Vitamin C (ascorbic acid) is also a powerful antioxidant like vitamins A and E. We have far more of this vitamin in our body than vitamins A and E. Vitamin C is hydrophilic (hydro – “water” philic – “friend”). It dissolves in water instead of fats or oils. What makes this vitamin different from the other two is that it dissolves in your blood, which is largely made up of water. Vitamin C is one the first lines of defense against free radicals from the environment or from our own body. Unlike vitamin E, vitamin C does not stop the free radical chain in its tracks, but, it is the first line of defense against all types of free radicals.
How the Chain Works
Vitamin A scavenges for free radicals deep inside our cell membranes. When it encounters one, it neutralizes it by accepting the free radical’s electron. However, vitamin A becomes energized and more reactive, much like a free radical. As it makes it way towards the surface of the membrane it encounters vitamin E, which accepts the extra electron from vitamin A. This allows vitamin A to return back to its normal state. Vitamin E, however, is energized by the extra electron it received from vitamin A. Vitamin C, which is present all over our body, reacts with vitamin E, taking the extra electron away, returning vitamin E back to its normal state. Vitamin C, which is hydrophilic, travels through the bloodstream passing the electron between other vitamin C molecules. When they reach the kidneys, vitamin C molecules are filtered out of the bloodstream and eventually out of the body.
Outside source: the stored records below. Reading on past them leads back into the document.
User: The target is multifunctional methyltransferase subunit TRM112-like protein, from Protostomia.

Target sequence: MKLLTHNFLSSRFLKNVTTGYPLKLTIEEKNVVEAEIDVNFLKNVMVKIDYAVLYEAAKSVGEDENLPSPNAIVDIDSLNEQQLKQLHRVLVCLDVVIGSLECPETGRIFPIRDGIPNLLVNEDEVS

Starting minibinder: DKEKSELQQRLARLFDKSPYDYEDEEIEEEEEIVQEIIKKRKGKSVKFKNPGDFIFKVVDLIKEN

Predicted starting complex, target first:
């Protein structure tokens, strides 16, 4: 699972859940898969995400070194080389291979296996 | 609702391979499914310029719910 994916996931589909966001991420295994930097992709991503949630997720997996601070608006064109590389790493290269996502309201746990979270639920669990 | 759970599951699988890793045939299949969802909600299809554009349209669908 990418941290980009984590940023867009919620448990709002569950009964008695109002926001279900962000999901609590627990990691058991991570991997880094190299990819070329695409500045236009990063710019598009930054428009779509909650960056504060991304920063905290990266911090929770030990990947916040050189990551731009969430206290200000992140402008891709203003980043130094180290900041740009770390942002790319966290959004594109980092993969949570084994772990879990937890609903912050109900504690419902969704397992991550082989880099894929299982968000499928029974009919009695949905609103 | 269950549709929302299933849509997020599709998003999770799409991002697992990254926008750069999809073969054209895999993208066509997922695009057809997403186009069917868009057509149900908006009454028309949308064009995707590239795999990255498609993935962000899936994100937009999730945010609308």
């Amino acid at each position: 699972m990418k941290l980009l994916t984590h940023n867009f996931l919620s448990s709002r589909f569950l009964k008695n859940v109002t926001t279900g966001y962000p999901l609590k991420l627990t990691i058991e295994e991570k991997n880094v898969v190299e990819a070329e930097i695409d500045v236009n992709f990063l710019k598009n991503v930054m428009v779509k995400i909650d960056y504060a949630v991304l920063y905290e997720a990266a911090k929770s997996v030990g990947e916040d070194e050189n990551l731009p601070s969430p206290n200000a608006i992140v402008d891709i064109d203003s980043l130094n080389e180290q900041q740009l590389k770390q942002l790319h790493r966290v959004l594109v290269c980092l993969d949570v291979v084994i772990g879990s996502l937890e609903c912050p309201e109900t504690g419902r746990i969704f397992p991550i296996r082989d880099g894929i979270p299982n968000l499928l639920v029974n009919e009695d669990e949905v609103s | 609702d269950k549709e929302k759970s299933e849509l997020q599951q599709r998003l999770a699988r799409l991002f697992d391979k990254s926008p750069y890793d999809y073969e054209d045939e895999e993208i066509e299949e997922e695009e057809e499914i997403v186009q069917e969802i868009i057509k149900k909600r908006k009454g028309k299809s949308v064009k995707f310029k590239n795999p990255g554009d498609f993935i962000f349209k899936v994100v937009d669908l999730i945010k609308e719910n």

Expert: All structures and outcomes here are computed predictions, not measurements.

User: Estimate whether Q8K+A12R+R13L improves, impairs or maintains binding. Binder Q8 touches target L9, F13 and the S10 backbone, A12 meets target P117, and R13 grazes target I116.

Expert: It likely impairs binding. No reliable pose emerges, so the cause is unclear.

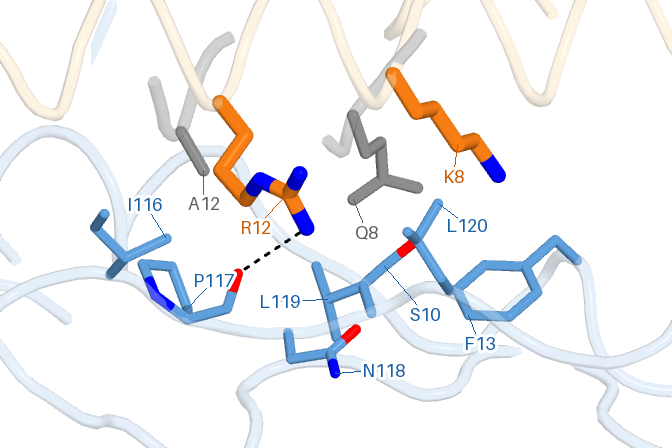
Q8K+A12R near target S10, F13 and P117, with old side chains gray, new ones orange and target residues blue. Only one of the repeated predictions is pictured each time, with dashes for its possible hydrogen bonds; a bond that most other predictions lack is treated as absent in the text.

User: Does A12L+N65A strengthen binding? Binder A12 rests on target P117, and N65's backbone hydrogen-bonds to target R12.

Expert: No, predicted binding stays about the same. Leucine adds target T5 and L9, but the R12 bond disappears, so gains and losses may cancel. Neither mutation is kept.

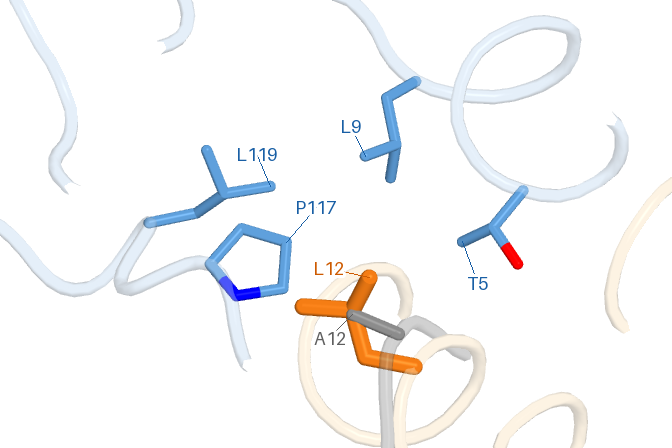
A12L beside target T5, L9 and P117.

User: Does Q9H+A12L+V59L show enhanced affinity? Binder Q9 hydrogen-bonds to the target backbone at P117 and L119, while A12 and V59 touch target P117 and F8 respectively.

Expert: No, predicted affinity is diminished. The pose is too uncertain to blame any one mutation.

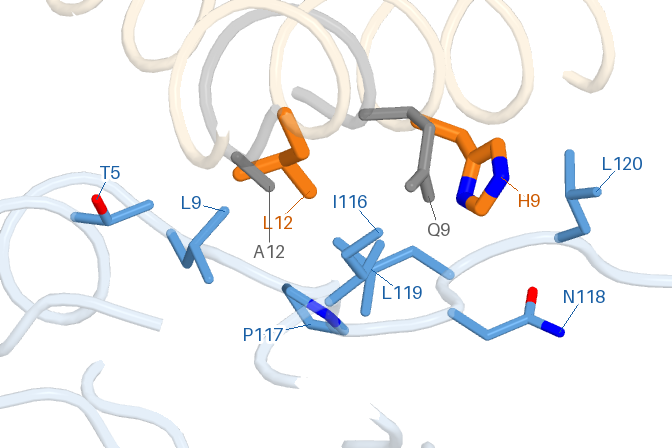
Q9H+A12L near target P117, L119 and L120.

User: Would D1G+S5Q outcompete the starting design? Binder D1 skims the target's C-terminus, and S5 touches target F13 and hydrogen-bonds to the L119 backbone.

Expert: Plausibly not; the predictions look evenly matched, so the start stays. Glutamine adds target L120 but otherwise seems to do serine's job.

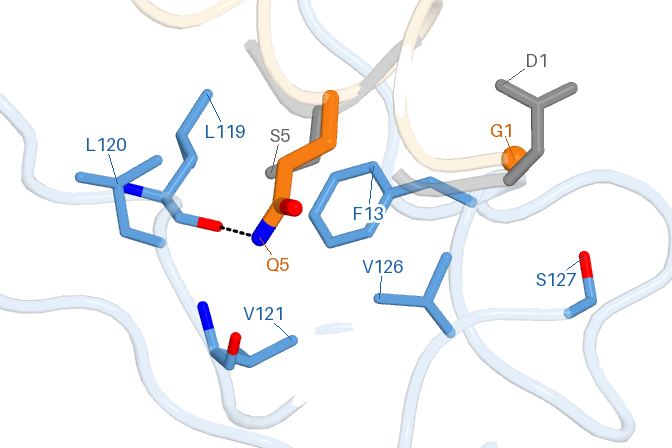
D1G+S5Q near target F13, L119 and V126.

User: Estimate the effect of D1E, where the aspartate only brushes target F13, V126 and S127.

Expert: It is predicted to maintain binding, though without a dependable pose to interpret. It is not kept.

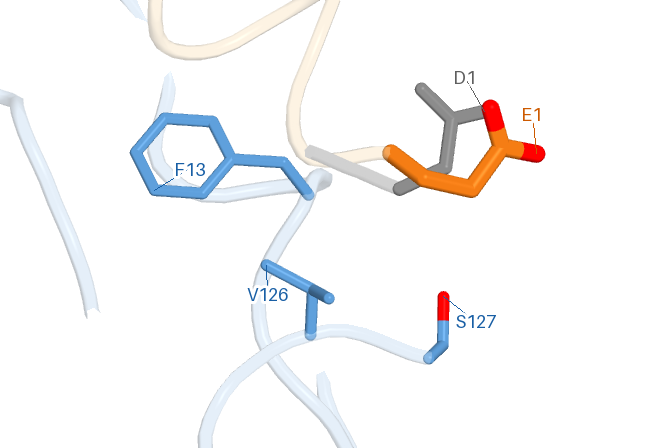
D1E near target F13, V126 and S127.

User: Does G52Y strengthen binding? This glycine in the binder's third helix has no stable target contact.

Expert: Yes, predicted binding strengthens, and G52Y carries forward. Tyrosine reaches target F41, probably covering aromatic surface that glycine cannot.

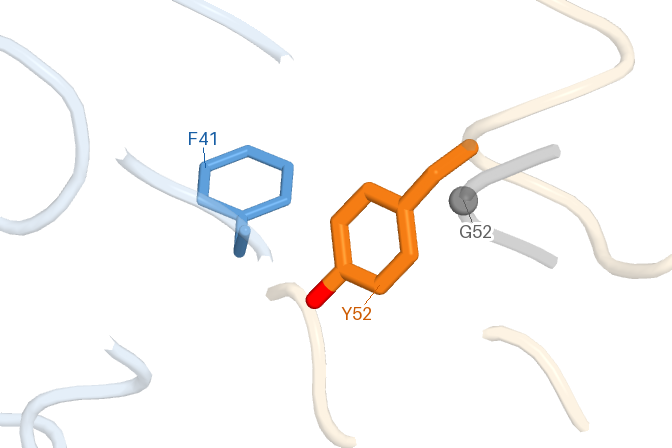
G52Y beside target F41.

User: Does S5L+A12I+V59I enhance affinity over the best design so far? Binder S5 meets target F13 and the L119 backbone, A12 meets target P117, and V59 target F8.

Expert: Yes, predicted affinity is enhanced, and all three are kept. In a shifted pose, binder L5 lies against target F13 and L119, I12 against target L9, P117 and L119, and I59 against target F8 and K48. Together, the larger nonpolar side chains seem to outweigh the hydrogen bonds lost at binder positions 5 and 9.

How the A E C chain works is still somewhat of a mystery because most studies focus on the relationship between vitamins E and C and tend to minimize the importance of vitamin A. In addition, not much research has been done on the A-E-C chain itself since the 1990’s. More recent studies, however, do indicate that there is a relationship between vitamins A and E but still stress that the relationship between vitamins E and C is more profound. As a result, vitamins E and C tend to receive more attention than vitamin A when it comes to their roles as antioxidants.
Nevertheless, because of this unique relationship between the three vitamins, it’s important that we get our recommended daily doses of vitamins A, E and C. It’s also equally important not to get too much of these vitamins because they can begin to have a negative effect on our bodies. In fact, vitamins E and possibly C may begin to act like pro-oxidants instead of antioxidants when we have too much of them in our body. Check out more about Vitamin A, Vitamin E and Vitamin C.
– By Sewit Haile, MPH
- Rock C, Jacob R, Bowen P. Update on the biological characteristics of the antioxidant micronutrients: vitamin C, vitamin E, and the carotenoids. Journal Of The American Dietetic Association. July 1996;96(7):693-702.
- Niki, Etsuo, et al. “Interaction among vitamin C, vitamin E, and beta-carotene.”The American journal of clinical nutrition 62.6 (1995): 1322S-1326S.
- Palozza, Paola, Soundos Moulla, and Norman I. Krinsky. “Effect of β-carotene and α-tocopherol on radical-initiated peroxidation of microsomes.” Free Radical Biology and Medicine 13.2 (1992): 127-136.
- Edge, R., D. J. McGarvey, and T. G. Truscott. “The carotenoids as anti-oxidants—a review.” Journal of Photochemistry and Photobiology B: Biology41.3 (1997): 189-200.
- Lin, Jennifer, et al. “Vitamins C and E and beta carotene supplementation and cancer risk: a randomized controlled trial.” Journal of the National Cancer Institute 101.1 (2009): 14-23.